Justin : Vous parlez d’une campagne de mobilisation, mais est-ce que toutes les recrues potentielles n’ont pas déjà été trouvées depuis le début du conflit ? Existe-t-il vraiment encore une réserve significative au sein de la population ? L’avenir de cette guerre ne se joue-t-il pas là aussi ?

Emmanuel Grynszpan : Les Ukrainiens les plus déterminés à se battre sont probablement déjà dans l’armée. La mobilisation actuelle vise certainement des gens moins motivés, mais qui peuvent tout de même combattre à condition d’être correctement entraînés et équipés. Il reste indubitablement une réserve d’hommes et de femmes au sein d’une population égale ou supérieure à 30 millions d’individus. Vous avez raison, c’est aussi un paramètre fondamental de la guerre, mais nous n’en connaissons pas la valeur. Il serait prématuré aujourd’hui de dire que l’Ukraine n’a plus de perspective de victoire, simplement parce que la seconde vague de mobilisation est inférieure en qualité à la première. Le même problème se pose côté russe.

Narratives : Pensez-vous qu’il soit encore trop tôt dans le récit pour parler du coût de cette guerre pour l’économie européenne autrement que par la bouche d’ennemis de nos idées ?

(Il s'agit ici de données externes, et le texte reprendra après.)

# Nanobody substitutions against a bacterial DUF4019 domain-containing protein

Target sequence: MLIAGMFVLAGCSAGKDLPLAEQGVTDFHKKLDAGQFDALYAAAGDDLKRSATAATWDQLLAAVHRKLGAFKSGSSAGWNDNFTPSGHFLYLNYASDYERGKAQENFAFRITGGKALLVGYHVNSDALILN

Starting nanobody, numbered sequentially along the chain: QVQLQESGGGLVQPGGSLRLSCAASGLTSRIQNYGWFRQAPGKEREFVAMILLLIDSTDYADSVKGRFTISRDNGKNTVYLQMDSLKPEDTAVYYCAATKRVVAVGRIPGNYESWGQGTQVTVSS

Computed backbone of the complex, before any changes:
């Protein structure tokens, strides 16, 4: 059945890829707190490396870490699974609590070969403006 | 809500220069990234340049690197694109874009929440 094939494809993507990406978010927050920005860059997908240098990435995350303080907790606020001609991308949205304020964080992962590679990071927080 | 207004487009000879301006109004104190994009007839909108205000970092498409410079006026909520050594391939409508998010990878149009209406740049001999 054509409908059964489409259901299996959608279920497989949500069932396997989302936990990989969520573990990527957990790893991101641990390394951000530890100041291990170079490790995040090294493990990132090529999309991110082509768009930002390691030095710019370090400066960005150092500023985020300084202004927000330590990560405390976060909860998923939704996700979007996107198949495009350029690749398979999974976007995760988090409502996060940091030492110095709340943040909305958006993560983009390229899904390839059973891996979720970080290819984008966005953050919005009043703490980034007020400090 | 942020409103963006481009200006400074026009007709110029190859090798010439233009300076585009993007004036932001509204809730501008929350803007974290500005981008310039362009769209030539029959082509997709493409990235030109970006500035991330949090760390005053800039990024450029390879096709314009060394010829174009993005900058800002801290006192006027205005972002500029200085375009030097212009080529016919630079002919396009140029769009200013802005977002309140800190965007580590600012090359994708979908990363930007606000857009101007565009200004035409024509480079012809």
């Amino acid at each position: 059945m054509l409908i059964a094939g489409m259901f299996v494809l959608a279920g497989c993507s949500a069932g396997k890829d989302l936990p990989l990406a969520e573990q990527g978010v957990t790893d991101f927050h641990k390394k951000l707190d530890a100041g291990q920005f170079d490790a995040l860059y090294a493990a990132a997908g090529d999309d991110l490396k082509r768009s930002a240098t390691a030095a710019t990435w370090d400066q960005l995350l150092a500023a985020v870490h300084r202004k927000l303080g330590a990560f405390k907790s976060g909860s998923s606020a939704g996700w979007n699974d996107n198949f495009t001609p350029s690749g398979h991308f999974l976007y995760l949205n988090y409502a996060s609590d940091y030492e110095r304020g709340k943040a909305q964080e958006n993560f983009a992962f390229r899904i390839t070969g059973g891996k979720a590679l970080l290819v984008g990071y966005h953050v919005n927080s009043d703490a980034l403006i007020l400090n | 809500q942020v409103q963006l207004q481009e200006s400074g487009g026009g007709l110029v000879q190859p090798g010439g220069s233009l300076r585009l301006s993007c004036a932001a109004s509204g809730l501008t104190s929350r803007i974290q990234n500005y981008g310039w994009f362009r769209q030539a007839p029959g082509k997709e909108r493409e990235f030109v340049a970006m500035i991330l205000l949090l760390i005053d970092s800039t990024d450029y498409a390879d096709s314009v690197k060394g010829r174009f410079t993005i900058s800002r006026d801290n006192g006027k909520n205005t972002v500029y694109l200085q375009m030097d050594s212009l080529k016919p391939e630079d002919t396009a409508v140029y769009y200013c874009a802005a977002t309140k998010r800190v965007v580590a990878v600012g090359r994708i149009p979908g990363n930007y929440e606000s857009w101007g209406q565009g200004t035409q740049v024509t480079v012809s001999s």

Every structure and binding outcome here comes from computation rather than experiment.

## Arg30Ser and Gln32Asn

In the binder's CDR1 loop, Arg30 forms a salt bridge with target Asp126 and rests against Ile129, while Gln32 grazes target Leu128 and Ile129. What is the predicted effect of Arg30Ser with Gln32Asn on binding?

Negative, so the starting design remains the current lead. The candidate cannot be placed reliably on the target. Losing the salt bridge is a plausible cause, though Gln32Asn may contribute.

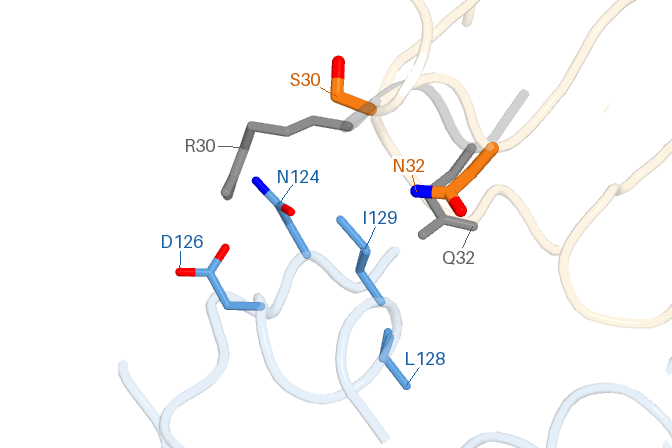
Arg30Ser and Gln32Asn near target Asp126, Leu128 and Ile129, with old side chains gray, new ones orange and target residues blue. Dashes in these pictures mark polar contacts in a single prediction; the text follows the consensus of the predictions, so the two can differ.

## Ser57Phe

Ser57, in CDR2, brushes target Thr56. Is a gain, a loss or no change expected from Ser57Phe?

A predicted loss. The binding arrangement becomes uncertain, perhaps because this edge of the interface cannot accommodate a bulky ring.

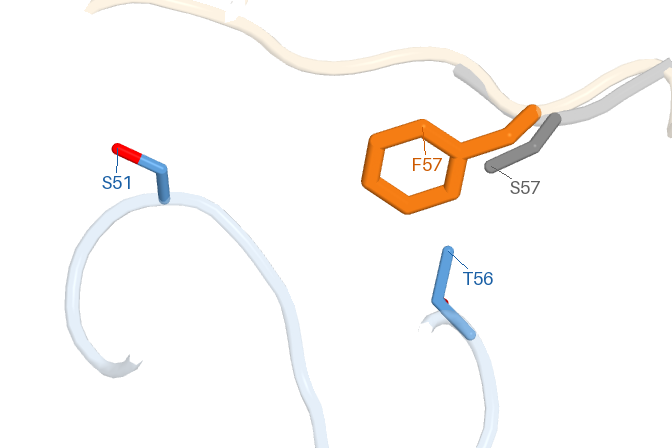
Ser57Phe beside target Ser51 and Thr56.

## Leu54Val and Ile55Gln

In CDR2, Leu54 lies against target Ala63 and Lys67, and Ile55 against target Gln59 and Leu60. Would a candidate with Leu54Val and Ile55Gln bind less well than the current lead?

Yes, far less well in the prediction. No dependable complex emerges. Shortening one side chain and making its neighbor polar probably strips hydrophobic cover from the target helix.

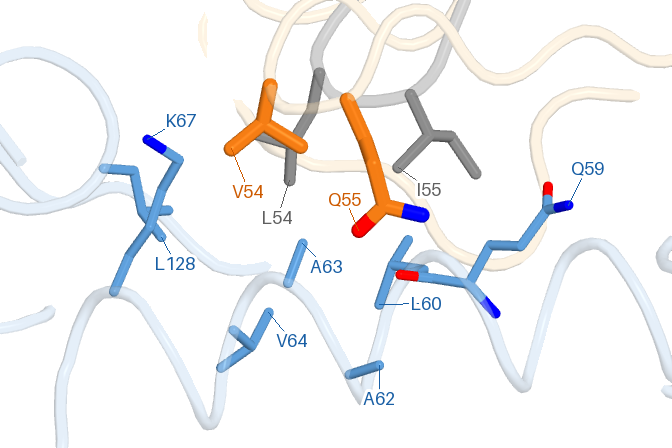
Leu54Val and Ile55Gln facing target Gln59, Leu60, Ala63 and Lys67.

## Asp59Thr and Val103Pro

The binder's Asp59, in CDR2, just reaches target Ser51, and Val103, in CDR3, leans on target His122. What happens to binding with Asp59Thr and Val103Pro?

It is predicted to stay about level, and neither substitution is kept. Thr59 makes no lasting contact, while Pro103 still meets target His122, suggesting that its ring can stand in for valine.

Emmanuel Grynszpan : Il serait étrange de ne pas vouloir évaluer nos propres capacités en matières économiques, démographiques et autres, alors que nous faisons face à une situation de guerre sur le continent européen. Le coût de la guerre pour les Ukrainiens est incomparablement plus élevé que pour nous. Cela ne les empêche pas de résister.